Типы мутаций, используемые для получения продуцентов
По характеру локализации различают мутации:
• цитоплазматические;
• ядерные.
Материалом для селекции продуцентов служат ядерные мутации, затрагивающие хромосомные генетические детерминанты.
Ядерные мутации подразделяются:
• на генные (мутации на уровне отдельных генов);
• хромосомные (изменение структуры хромосом);
• геномные (изменение числа хромосом).
Генные мутации связаны с изменением последовательности нуклеотидов в пределах одного гена. В зависимости от механизма таких изменений различают:
• делеции (выпадение одного или нескольких оснований);
• вставки лишней пары нуклеотидов;
• транзиции (замена одних нуклеотидов на другие так, что это не меняет ориентации пуринпиримидин в пределах пары);
• трансверсии (замены пар нуклеотидов, изменяющие ориентацию пуринпиримидин).
Генные мутации связаны с явлением таутомеризации, которое влечет за собой изменение химических свойств.
Транзиции и трансверсии часто приводят к миссенс-мутациям (мутации с изменением смысла), в которых последовательность кодирующего триплета оснований после замены кодирует уже другую аминокислоту.
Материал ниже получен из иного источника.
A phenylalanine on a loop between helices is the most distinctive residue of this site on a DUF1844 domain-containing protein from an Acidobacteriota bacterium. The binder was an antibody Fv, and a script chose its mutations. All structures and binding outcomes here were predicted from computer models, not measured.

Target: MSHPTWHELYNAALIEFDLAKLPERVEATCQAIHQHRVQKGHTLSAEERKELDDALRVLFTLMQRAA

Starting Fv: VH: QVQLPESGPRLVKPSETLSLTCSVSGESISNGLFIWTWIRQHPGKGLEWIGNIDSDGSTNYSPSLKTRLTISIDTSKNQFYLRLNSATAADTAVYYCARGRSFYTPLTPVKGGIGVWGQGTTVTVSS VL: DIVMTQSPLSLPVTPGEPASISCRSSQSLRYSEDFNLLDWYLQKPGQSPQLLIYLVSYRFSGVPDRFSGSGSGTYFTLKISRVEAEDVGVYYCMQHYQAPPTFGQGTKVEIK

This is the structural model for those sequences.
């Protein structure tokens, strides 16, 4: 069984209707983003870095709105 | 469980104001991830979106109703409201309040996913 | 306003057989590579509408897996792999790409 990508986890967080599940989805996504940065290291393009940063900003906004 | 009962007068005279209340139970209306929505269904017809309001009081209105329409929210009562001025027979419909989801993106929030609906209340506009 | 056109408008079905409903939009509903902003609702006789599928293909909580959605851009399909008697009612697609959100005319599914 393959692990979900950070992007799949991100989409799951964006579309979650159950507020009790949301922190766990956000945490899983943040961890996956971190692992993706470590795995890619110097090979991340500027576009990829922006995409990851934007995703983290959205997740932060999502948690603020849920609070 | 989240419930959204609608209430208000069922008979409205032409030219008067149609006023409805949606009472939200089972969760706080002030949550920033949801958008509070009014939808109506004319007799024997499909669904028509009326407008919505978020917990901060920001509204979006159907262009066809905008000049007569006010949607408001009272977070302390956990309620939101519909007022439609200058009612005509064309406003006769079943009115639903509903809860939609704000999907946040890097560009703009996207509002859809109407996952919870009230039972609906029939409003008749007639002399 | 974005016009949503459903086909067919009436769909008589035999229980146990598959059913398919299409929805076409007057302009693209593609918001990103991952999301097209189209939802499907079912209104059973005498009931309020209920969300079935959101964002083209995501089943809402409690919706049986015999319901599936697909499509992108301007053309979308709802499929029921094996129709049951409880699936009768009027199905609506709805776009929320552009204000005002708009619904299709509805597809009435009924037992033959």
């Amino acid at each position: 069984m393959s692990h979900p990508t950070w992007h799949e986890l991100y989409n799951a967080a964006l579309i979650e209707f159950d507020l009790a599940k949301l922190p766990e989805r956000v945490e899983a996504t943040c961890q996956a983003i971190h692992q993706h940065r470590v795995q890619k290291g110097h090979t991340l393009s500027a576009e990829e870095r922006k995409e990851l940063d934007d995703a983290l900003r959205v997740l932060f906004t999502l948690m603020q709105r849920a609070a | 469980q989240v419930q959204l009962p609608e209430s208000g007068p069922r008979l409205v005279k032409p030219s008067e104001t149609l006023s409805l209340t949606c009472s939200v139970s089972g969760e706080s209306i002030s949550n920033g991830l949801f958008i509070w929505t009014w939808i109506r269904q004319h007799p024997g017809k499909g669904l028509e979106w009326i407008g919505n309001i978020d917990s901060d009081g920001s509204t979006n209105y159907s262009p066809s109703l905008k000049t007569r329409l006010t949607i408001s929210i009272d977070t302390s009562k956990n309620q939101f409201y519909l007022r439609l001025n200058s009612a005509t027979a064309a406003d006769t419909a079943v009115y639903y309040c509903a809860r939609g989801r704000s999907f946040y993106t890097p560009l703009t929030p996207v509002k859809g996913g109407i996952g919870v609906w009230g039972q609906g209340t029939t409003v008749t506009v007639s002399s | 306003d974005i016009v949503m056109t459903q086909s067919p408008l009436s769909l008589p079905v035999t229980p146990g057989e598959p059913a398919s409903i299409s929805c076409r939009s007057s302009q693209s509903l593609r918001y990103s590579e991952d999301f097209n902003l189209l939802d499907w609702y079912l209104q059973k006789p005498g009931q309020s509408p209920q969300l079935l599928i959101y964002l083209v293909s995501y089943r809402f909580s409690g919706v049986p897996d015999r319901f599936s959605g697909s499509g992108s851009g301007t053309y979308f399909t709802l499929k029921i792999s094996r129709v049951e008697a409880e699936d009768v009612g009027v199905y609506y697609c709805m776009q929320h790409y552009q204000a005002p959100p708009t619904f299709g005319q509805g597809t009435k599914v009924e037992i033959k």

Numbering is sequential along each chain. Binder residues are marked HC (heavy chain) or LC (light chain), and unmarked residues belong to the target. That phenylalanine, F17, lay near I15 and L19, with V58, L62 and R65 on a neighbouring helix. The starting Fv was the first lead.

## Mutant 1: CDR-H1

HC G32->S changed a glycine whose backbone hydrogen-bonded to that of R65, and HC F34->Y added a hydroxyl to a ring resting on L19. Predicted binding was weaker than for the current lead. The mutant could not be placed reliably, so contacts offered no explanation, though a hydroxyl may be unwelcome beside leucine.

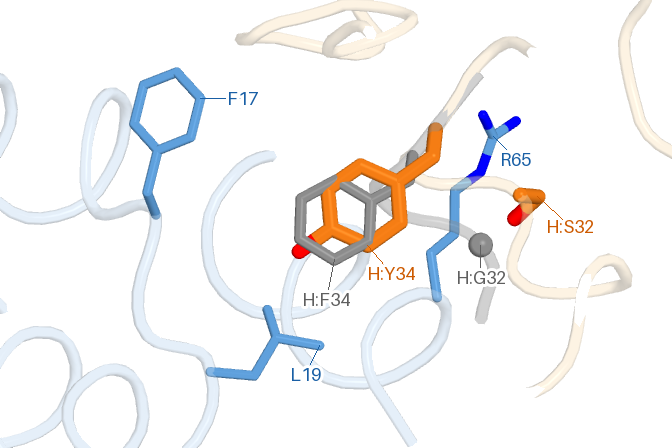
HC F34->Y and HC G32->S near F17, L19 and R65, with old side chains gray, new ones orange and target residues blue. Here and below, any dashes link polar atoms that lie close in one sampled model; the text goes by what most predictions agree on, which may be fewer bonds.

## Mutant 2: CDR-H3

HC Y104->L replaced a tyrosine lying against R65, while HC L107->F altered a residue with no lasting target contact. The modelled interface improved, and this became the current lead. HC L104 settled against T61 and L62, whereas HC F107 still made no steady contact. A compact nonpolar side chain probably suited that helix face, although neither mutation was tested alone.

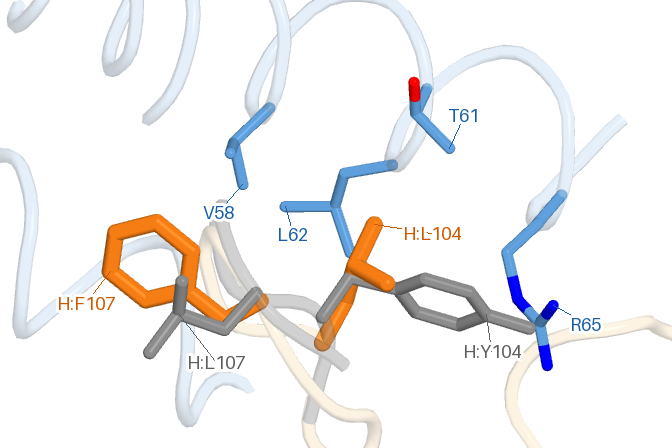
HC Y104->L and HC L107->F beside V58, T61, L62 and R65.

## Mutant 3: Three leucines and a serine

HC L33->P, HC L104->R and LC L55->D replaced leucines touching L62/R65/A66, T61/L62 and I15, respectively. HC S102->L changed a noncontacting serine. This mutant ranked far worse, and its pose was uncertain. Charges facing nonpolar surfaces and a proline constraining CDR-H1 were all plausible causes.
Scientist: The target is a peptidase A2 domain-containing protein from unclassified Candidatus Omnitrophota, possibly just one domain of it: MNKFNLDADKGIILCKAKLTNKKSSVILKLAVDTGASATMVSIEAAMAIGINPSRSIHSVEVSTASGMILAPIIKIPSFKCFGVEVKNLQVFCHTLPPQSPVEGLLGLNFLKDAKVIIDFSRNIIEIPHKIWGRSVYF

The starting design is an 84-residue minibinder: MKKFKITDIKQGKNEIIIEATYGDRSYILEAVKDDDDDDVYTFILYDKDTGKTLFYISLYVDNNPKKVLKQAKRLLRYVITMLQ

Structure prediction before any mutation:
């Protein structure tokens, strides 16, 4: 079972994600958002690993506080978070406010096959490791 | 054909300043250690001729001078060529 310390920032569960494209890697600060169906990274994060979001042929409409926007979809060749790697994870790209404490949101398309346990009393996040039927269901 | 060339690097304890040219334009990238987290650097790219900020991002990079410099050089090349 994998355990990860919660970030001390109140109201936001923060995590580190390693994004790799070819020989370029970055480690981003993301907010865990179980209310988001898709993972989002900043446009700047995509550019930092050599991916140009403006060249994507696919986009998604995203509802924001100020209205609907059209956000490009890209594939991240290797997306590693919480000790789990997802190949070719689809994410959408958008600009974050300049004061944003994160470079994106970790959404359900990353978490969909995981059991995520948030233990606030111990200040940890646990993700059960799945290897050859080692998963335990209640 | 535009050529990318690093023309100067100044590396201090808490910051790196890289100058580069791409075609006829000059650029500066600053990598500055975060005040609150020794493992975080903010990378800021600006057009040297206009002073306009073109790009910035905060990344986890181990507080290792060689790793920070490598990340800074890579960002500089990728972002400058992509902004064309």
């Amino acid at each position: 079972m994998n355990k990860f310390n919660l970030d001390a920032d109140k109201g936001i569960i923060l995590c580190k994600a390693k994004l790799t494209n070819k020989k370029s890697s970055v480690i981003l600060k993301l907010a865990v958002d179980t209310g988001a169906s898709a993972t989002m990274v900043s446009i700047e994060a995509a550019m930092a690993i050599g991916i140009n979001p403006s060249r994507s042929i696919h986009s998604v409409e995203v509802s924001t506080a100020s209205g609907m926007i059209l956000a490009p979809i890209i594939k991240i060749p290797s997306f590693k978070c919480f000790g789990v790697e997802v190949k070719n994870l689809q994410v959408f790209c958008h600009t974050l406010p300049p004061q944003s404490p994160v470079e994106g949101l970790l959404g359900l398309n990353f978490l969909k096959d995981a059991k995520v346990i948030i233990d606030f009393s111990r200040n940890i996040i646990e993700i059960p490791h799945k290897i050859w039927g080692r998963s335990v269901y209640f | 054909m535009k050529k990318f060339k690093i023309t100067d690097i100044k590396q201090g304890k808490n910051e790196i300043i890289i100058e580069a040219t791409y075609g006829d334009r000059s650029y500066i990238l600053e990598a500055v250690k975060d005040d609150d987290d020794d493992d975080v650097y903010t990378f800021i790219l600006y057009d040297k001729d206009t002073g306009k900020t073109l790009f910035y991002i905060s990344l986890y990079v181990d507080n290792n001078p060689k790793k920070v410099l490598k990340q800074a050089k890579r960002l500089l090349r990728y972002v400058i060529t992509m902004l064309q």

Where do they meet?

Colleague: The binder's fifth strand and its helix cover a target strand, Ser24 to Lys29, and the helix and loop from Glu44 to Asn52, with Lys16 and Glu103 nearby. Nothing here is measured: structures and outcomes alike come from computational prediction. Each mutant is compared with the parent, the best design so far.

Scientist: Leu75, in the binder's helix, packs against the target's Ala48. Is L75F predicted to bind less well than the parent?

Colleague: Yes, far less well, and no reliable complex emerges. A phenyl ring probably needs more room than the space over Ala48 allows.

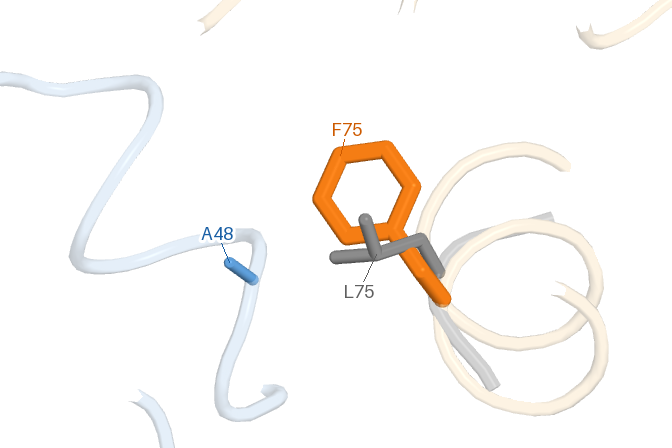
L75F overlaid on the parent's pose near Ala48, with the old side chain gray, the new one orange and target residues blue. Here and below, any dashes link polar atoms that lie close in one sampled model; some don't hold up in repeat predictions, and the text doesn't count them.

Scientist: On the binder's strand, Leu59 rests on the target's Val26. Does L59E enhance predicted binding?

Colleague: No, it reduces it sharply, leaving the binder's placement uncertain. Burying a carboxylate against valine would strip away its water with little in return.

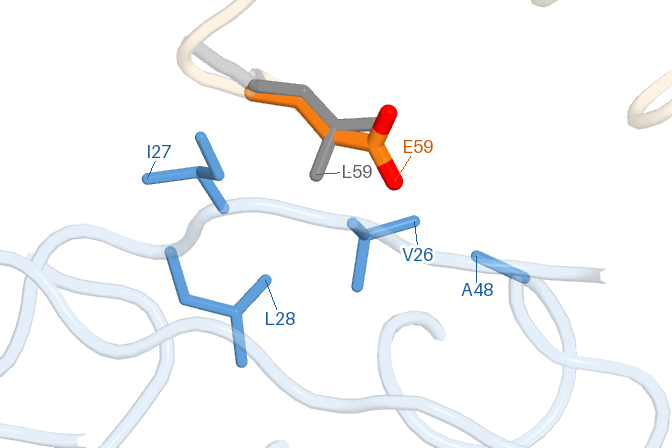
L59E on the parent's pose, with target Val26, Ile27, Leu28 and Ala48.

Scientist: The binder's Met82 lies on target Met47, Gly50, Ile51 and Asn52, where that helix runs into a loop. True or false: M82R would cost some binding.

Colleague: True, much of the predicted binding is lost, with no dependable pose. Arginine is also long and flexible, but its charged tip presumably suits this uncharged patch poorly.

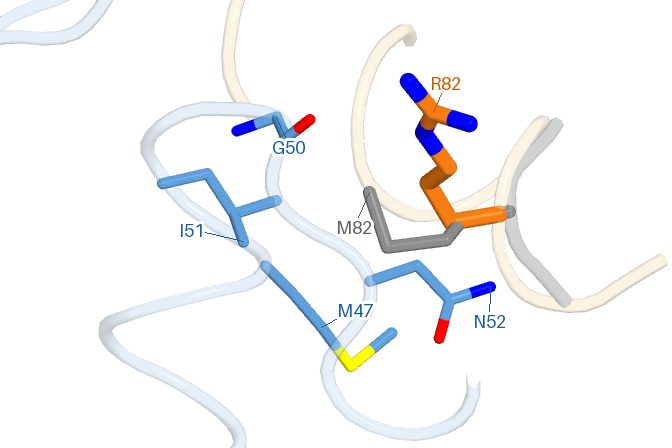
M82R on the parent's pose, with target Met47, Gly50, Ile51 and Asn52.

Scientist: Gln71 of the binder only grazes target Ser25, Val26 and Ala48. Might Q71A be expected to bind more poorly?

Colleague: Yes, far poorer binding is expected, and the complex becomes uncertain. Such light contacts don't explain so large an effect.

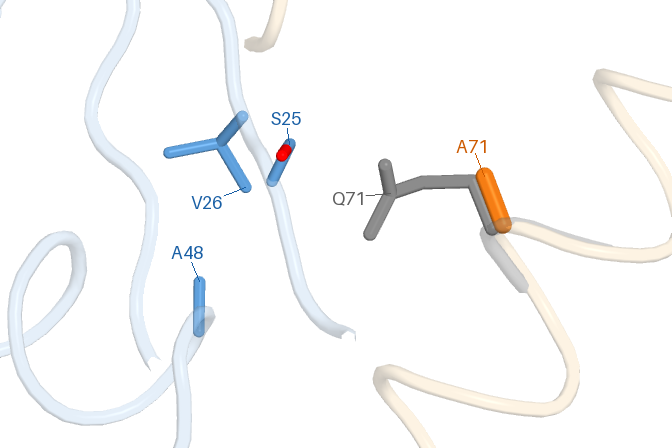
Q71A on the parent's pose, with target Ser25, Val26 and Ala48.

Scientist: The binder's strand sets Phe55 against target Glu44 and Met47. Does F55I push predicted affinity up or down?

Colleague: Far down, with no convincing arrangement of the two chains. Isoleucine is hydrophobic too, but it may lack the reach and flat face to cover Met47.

Часть мутаций с заменой оснований приводит к возникновению нонсенсмутантов (бессмысленные мутации). Такие мутации приводят к образованию кодонов, не кодирующих никакой аминокислоты. Синтез белка в измененном кодоне прерывается, а образующиеся фрагменты белковой молекулы функционально неактивны изза быстрого их протеолиза. Если мутация лишь частично нарушает функцию гена и новая аминокислота сходна с той, которая кодировалась геном дикого типа, то говорят о leaky-мутациях.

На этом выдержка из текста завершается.